Keeping K-12 Cybersecure–the newsletter of the K-12 Cybersecurity Resource Center–curates the best cybersecurity and privacy news for K-12 policymakers, administrators, IT professionals, vendors, and privacy advocates. The latest edition (“Like Playing Football without a Helmet“) provides information on recent updates to the K-12 Cyber Incident Map, other additions to the Resource Center, and curated news you can use.
Here’s your reading list for articles published during the first weeks of March 2019:
- Folks, even if it is easy for teachers to remember, it is not a good idea to use the last four digits of their social security numbers as their default password for school applications (“Release of employees’ partial Social Security numbers troubles Worcester teachers, School Committee members“).
- Definitely worth the read on how Idaho schools are managing cybersecurity risks: “Local school districts continue to bolster software, combat viruses.”
- Per The Atlantic, the hottest chat app for teens Is…Google Docs.
- She seemed like a normal Web-savvy teen. She was actually waging ‘e-jihad’ with ISIS hackers.
- It was not a great couple of weeks for education technology (and related) vendors. Not great at all. From Common Sense Media, we learn that the encryption practices of edtech vendors are insufficient and not improving. We learned of data breaches from Elsevier (“Education and Science Giant Elsevier Left Users’ Passwords Exposed Online“) and ACT (“Testing data for more than 8,000 Montana high-schoolers inappropriately released“). Despite Duolingo’s protestations to the contrary (“Thousands of Android Mobile Apps Improperly Track Children, Study Says“), it turns out they share user data for advertising purposes with none other than Facebook (whomp, whomp). When confronted with evidence, the Duolingo response: “Duolingo thanks Privacy International for their important work raising awareness of this issue.
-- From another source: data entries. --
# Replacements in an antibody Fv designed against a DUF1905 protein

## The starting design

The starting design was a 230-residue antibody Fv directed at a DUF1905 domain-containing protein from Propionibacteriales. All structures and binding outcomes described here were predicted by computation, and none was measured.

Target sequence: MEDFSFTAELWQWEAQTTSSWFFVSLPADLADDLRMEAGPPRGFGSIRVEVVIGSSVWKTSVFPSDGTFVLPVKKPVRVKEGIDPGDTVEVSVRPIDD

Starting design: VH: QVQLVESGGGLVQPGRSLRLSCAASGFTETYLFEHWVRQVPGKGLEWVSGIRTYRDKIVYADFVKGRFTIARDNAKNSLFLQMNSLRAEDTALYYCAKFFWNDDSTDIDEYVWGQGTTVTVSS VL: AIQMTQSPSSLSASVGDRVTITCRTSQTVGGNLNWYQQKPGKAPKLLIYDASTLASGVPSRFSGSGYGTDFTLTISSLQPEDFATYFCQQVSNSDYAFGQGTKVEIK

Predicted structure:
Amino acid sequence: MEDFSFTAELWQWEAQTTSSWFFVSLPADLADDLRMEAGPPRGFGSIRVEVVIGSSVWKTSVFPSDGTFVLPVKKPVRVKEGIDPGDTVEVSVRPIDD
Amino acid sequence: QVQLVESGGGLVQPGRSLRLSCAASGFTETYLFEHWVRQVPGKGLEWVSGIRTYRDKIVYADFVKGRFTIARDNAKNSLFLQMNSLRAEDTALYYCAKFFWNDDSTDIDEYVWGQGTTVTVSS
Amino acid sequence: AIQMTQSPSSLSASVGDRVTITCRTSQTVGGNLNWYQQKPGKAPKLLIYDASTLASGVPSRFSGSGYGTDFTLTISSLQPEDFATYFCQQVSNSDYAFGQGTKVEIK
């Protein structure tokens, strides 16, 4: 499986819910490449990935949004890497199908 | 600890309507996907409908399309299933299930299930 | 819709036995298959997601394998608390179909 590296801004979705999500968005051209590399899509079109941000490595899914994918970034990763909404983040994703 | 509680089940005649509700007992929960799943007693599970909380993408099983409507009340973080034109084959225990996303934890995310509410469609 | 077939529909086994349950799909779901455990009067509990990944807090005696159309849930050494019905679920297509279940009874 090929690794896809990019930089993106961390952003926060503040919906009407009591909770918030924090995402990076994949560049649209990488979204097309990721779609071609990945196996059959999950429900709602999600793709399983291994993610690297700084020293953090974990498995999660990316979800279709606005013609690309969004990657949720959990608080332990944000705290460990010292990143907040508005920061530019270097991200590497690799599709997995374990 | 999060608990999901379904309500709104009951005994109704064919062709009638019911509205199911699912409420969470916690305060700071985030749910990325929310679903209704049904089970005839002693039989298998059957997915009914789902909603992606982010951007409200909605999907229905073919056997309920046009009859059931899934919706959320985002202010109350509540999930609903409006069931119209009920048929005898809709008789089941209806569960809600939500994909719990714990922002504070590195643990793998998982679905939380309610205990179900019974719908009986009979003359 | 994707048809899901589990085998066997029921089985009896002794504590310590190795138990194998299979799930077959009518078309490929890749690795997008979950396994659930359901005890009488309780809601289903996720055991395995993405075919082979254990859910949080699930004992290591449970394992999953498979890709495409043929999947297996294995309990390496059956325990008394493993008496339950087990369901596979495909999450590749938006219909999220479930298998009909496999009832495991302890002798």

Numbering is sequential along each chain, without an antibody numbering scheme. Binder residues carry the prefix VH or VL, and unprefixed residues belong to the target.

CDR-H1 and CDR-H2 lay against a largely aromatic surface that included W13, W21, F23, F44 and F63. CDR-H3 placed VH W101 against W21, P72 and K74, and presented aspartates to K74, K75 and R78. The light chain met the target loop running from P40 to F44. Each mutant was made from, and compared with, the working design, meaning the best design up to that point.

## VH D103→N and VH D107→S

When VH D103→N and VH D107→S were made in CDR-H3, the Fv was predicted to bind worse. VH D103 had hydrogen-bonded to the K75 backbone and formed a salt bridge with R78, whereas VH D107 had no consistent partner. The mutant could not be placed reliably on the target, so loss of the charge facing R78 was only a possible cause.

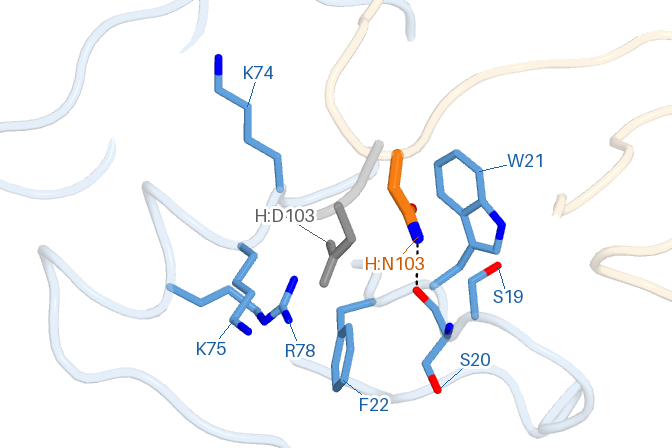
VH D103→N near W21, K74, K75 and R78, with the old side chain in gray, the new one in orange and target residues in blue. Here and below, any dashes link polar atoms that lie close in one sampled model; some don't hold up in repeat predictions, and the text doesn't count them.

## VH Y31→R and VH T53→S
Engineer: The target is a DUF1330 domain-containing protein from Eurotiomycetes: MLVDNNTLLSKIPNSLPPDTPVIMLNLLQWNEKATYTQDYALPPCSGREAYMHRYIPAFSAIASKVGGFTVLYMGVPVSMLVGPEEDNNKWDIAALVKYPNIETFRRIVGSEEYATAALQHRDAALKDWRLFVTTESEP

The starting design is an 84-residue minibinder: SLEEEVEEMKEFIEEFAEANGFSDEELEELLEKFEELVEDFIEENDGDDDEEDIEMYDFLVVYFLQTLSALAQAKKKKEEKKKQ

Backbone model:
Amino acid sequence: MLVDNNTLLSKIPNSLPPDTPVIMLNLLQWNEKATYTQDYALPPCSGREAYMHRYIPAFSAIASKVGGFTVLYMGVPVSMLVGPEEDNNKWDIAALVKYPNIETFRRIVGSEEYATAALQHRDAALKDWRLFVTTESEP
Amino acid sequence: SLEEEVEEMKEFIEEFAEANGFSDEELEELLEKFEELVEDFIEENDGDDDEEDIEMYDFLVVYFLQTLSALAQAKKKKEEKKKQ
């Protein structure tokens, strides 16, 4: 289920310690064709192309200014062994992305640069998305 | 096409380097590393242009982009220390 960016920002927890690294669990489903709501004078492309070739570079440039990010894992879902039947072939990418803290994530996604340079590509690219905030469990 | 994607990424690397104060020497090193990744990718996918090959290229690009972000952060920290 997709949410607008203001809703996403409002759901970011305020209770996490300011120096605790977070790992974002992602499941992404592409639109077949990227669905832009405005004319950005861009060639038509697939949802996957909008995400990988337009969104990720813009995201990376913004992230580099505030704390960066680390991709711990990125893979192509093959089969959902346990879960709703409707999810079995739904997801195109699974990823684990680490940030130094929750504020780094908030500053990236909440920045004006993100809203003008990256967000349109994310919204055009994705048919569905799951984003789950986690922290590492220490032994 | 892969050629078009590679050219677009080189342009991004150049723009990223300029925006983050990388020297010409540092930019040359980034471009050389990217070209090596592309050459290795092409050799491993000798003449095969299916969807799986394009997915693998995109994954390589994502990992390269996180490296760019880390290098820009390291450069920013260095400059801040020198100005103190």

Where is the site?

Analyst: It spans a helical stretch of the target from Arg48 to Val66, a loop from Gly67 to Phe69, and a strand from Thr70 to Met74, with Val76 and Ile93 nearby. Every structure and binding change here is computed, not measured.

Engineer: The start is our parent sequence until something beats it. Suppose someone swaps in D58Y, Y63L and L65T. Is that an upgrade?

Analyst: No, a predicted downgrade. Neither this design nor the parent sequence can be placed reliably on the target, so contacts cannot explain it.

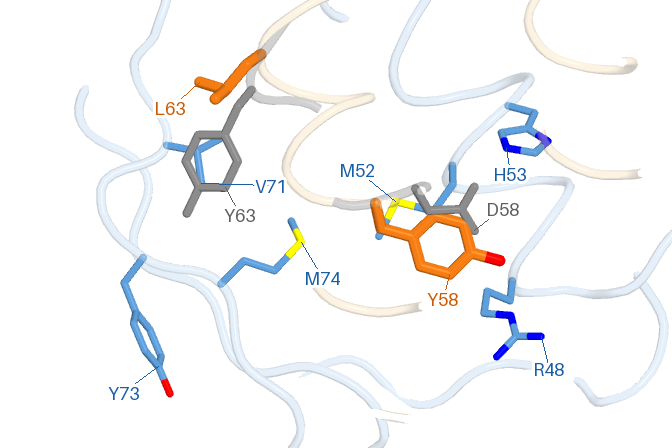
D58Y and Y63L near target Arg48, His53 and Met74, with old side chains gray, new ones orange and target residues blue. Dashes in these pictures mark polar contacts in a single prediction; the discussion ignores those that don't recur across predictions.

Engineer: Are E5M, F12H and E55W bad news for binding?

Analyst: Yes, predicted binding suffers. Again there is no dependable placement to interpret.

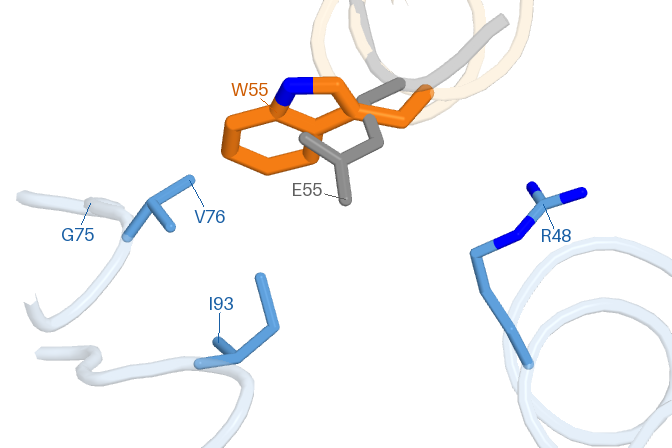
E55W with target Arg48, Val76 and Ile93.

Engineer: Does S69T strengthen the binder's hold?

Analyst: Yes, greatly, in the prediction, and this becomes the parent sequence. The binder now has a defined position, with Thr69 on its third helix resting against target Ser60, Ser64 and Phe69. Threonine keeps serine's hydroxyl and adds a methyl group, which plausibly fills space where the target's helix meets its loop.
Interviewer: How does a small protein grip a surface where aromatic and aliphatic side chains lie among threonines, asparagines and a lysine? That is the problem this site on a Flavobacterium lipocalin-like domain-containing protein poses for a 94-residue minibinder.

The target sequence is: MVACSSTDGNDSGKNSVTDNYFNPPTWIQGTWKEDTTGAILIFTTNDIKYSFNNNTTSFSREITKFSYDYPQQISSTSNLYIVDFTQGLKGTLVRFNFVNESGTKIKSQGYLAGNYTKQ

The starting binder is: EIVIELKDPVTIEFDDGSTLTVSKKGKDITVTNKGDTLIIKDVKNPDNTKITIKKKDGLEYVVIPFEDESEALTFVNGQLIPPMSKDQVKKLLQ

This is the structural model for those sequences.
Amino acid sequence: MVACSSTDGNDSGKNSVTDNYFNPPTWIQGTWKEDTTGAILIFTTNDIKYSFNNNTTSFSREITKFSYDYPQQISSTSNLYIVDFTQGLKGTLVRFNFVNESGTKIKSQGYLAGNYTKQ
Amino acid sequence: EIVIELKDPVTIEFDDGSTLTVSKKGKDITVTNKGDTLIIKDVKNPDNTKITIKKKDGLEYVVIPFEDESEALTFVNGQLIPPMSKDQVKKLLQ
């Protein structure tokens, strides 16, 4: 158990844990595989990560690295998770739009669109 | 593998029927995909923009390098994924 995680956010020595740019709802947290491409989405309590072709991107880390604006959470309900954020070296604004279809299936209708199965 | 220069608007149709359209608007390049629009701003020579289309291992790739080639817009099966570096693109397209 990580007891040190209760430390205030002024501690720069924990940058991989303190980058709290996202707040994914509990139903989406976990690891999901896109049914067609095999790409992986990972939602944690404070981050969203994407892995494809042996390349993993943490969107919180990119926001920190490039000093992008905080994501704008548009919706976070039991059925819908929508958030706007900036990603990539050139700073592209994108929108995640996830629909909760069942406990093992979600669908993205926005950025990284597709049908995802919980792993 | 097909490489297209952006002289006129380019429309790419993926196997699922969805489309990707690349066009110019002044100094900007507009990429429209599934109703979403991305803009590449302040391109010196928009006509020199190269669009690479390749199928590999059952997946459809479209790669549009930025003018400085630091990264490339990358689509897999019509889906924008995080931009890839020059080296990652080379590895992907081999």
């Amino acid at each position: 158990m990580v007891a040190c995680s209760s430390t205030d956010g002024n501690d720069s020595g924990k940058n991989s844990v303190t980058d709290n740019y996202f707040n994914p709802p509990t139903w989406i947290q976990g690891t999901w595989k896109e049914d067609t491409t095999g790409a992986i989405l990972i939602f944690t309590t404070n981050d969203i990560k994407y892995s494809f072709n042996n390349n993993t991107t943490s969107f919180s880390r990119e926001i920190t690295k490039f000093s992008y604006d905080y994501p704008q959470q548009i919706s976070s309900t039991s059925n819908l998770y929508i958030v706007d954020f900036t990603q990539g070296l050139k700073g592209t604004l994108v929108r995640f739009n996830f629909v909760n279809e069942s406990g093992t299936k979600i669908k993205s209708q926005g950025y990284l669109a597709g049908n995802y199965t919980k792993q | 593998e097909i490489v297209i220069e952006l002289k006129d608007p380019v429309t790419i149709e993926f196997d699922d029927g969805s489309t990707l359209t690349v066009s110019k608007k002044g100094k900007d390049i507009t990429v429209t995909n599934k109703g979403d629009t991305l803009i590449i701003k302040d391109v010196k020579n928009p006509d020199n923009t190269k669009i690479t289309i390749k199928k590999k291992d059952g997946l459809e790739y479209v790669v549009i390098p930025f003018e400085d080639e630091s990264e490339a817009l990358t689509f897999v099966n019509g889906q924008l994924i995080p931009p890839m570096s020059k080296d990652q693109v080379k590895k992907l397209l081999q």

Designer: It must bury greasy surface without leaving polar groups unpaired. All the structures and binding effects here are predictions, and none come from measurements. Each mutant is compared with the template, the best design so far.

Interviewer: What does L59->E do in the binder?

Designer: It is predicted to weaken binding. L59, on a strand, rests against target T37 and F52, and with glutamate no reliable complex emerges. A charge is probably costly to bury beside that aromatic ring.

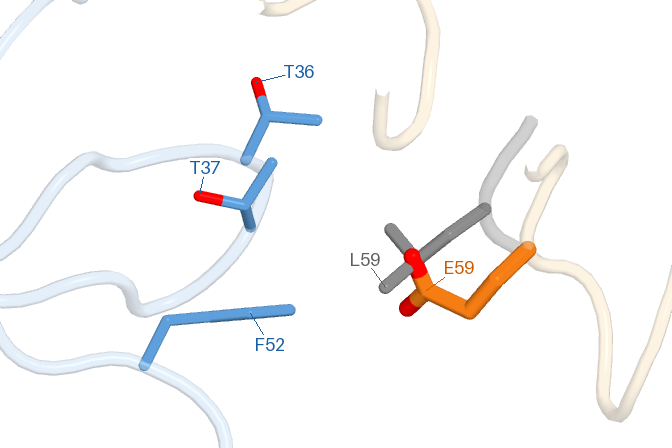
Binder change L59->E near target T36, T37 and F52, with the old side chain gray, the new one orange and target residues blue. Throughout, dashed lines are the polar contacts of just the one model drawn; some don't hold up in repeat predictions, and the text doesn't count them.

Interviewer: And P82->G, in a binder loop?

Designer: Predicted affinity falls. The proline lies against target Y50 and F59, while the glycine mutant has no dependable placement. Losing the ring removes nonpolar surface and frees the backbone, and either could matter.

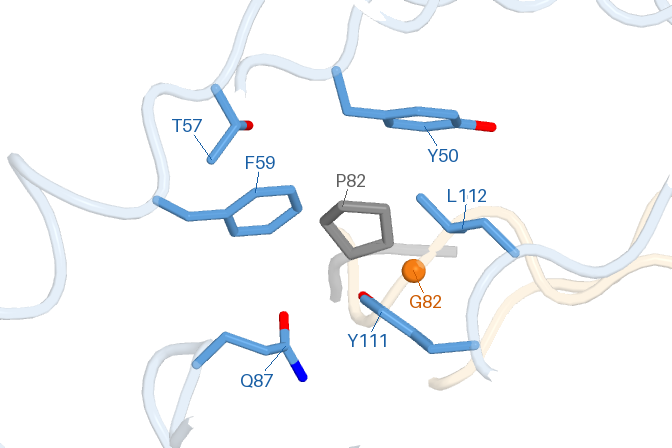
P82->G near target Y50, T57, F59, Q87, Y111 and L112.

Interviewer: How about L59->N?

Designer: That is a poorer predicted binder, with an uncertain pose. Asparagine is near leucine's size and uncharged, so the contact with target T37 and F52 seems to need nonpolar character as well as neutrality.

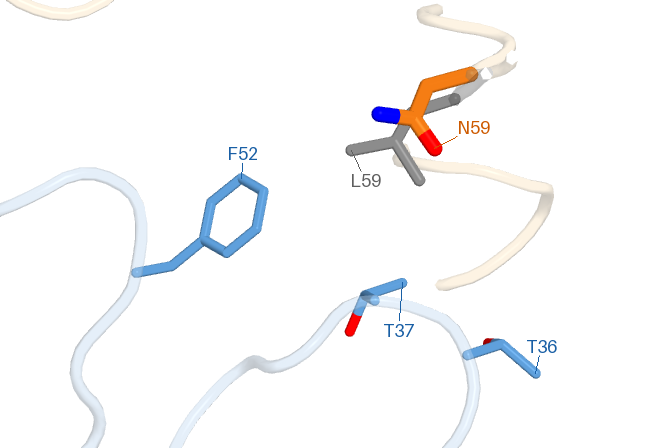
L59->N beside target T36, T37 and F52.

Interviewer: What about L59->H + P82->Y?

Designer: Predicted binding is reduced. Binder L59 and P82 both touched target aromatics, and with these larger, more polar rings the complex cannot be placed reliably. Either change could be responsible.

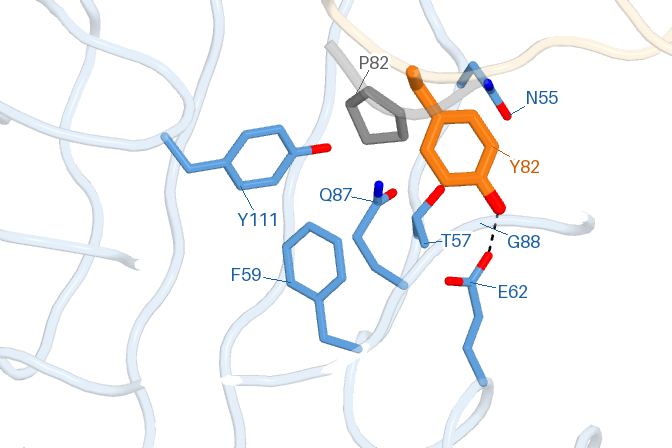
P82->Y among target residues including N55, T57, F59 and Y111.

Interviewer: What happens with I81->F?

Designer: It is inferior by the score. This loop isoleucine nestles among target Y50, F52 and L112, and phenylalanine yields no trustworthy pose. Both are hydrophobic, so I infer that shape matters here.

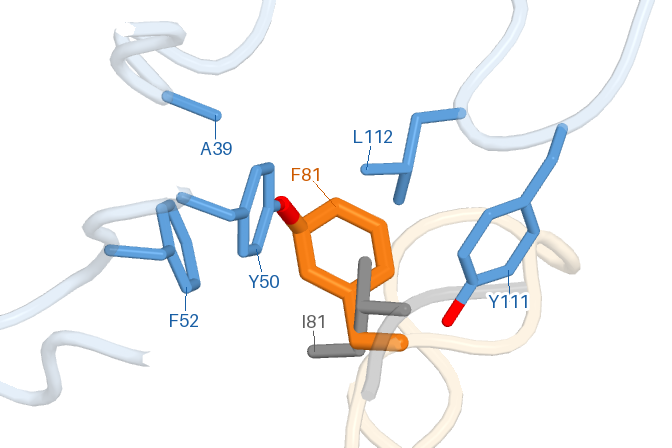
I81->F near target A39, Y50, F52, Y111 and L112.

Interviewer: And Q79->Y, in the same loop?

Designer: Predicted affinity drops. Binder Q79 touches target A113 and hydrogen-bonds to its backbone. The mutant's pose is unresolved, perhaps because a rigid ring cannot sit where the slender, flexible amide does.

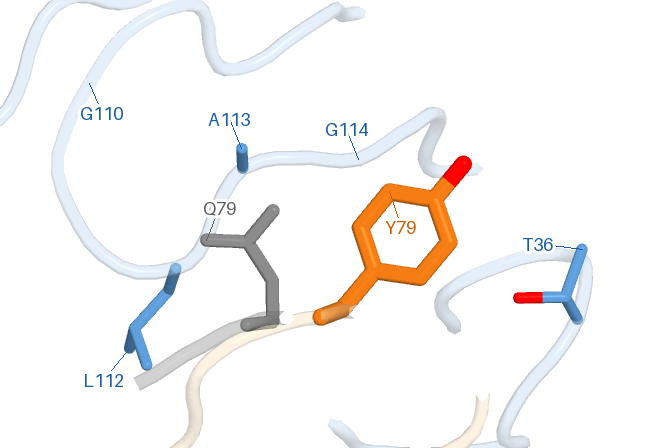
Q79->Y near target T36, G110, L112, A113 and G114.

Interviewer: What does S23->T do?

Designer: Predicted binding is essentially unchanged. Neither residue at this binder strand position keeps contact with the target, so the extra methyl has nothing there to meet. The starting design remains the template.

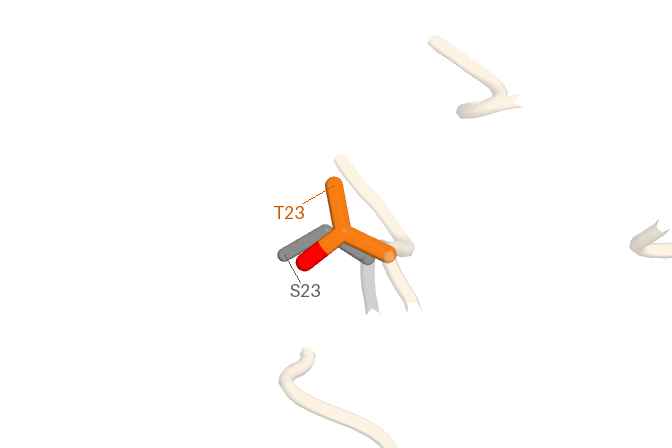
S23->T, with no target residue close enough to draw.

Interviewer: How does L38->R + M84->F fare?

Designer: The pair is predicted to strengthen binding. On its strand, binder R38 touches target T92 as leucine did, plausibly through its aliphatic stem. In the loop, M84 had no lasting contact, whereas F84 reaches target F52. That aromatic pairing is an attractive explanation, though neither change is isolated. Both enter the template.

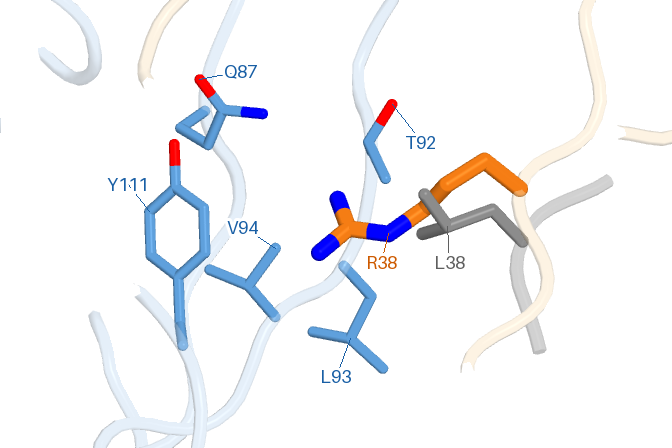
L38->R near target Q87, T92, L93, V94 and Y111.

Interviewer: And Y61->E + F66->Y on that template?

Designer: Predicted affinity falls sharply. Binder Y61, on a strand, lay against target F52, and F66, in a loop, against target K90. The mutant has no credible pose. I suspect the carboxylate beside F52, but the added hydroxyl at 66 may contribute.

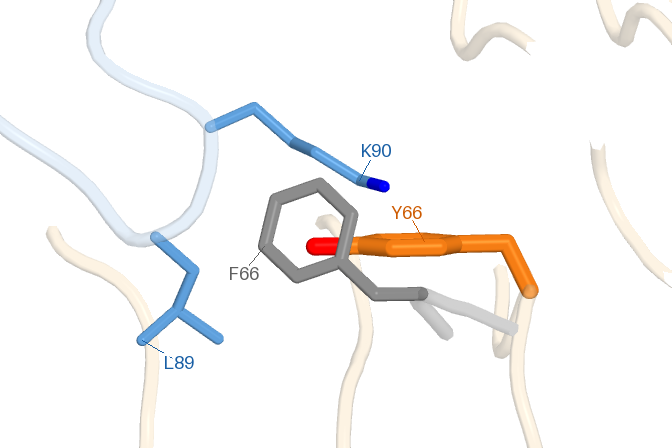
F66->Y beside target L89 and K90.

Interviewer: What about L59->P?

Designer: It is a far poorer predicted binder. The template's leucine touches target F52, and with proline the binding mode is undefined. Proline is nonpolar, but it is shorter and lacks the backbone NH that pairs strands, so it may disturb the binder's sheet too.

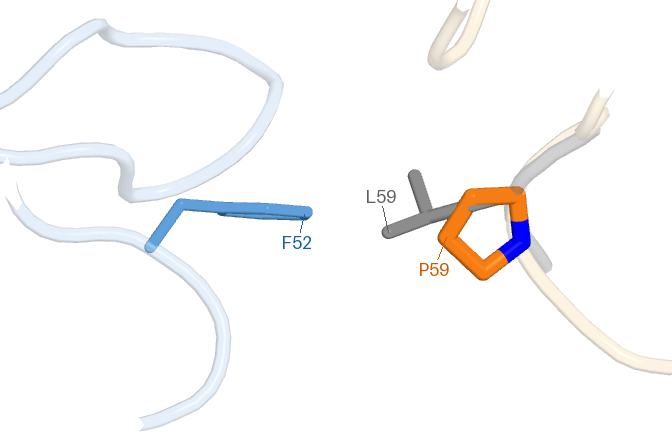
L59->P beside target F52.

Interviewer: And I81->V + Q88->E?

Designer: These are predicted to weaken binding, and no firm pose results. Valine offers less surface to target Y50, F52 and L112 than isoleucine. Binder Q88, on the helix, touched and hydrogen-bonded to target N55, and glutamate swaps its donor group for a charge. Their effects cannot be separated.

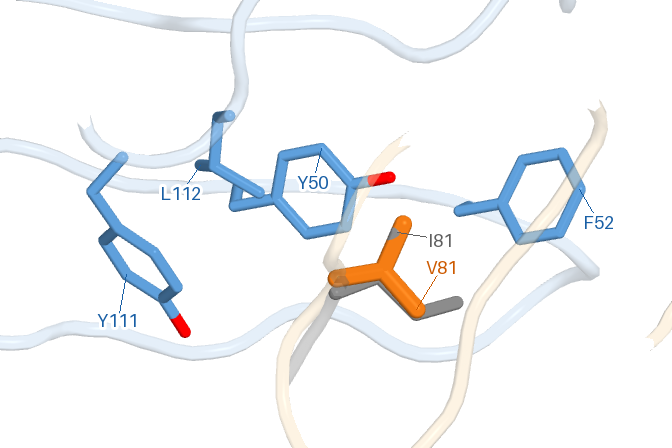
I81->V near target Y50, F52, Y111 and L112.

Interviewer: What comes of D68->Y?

As part of our ongoing commitment to privacy, we are removing the Facebook SDK App Events component from both the Android and iOS apps in the next version releases.” The Mississippi Attorney General also has recently reached a settlement with state testing vendor Questar regarding their culpability for a breach of student data. Related: Senators Markey and Hawley introduced bipartisan legislation to update federal children’s online privacy (COPPA) rules. This should be no surprise: new regulation is the response we should expect when stories such as these are growing more commonplace.
- Family tracking/child monitoring/spyware apps are bad news: Exhibits A (“This Spyware Data Leak Is So Bad We Can’t Even Tell You About It“) and B (“A family tracking app was leaking real-time location data“). Don’t recommend them to parents.